Take the line that contains "Round 4 brought" and all lines after it, up to and including the last line of the data, and write them out exactly; nothing else belongs in the answer.

Exercise materials:
──────
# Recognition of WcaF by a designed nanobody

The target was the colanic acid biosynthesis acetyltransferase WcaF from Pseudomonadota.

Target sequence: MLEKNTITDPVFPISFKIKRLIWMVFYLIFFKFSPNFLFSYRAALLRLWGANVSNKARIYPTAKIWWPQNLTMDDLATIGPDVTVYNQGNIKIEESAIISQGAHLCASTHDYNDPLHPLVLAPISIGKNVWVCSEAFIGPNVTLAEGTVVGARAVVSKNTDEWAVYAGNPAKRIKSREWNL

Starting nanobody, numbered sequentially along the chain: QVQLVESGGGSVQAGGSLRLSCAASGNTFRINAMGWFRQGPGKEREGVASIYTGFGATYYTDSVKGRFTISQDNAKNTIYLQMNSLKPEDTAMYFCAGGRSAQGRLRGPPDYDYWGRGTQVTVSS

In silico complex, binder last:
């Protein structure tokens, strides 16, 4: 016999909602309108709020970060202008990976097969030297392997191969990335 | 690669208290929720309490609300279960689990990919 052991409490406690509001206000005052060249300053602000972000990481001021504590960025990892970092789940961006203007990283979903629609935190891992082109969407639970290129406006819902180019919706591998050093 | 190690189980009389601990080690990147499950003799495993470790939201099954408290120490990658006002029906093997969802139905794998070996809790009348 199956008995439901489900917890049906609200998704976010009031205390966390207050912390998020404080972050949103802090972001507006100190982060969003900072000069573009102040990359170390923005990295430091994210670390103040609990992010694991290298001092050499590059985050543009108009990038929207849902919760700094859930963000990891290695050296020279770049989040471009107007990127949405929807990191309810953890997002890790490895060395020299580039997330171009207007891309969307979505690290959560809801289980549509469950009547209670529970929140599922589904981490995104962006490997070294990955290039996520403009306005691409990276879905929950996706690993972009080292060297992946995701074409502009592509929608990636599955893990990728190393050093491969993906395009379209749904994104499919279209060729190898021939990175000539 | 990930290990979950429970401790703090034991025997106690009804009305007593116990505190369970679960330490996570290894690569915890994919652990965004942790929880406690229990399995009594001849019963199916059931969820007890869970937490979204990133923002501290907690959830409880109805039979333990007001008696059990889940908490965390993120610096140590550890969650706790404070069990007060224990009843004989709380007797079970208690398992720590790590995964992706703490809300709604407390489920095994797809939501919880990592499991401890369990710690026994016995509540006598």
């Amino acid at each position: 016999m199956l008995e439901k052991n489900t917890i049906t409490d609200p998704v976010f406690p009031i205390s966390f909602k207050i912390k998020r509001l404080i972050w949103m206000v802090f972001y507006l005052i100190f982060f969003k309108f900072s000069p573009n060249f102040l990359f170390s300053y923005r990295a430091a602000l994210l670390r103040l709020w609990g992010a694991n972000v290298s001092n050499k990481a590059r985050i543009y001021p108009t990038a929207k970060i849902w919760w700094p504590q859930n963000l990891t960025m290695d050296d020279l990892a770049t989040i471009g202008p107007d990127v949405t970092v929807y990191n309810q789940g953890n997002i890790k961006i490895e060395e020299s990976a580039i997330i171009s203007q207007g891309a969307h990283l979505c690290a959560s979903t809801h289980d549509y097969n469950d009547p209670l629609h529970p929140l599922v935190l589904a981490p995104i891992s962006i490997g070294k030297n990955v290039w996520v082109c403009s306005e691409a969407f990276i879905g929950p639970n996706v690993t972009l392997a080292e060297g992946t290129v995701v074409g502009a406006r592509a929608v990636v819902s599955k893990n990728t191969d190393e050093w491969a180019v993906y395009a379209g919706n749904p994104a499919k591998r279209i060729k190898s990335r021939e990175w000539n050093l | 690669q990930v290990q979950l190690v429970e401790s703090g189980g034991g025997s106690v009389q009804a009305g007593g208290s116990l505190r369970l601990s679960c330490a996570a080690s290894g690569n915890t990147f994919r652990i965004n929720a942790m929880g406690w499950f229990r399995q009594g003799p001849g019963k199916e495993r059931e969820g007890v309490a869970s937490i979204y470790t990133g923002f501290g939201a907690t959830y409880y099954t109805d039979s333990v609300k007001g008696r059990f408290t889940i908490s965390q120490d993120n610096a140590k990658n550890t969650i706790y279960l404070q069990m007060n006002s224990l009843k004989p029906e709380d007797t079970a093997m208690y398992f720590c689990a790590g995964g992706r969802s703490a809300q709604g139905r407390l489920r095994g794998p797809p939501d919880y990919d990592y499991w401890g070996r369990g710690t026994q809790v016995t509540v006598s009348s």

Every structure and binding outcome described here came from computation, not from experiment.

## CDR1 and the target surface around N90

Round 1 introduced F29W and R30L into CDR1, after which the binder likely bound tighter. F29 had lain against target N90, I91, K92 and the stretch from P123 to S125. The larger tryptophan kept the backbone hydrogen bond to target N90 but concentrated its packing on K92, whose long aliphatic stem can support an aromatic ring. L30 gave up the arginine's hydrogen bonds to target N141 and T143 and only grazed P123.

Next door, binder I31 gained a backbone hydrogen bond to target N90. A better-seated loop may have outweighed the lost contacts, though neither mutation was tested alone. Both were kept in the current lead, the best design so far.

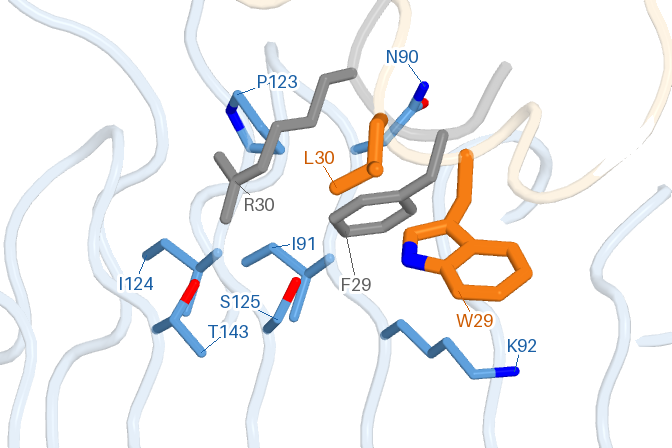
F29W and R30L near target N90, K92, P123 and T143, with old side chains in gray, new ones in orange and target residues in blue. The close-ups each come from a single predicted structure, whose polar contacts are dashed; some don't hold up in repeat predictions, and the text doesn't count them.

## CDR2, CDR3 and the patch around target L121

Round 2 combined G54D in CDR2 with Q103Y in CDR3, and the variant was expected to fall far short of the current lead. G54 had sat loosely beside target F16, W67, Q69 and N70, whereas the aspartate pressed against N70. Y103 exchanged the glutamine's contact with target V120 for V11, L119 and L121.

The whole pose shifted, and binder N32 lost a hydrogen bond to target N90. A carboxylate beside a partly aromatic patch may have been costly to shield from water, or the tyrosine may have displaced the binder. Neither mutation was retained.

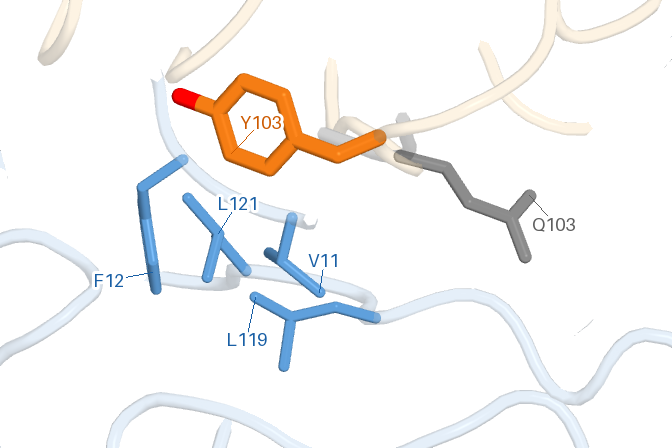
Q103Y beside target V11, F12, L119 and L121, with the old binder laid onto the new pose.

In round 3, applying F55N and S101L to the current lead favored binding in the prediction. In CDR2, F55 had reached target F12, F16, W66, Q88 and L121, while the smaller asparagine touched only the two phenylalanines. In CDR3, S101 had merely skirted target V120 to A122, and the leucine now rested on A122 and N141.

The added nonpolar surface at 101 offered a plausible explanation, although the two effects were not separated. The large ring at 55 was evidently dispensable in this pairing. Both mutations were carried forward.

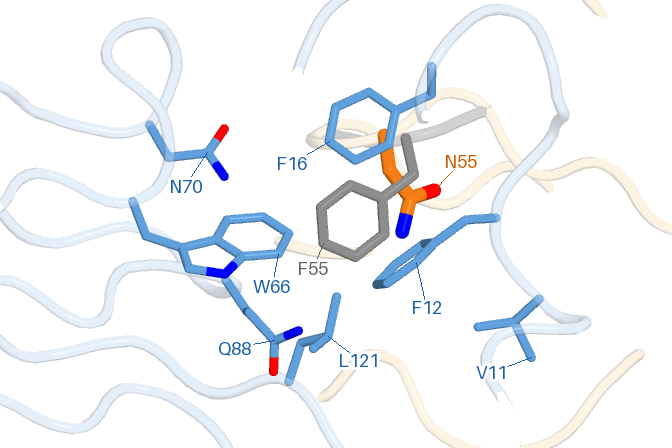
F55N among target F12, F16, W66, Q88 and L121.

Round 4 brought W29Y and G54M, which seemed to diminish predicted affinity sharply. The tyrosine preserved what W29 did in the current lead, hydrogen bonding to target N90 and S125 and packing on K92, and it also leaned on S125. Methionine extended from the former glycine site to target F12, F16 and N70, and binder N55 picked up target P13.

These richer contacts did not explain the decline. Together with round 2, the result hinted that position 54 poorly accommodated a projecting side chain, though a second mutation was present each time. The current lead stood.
──────
Your solution:
Round 4 brought W29Y and G54M, which seemed to diminish predicted affinity sharply. The tyrosine preserved what W29 did in the current lead, hydrogen bonding to target N90 and S125 and packing on K92, and it also leaned on S125. Methionine extended from the former glycine site to target F12, F16 and N70, and binder N55 picked up target P13.

These richer contacts did not explain the decline. Together with round 2, the result hinted that position 54 poorly accommodated a projecting side chain, though a second mutation was present each time. The current lead stood.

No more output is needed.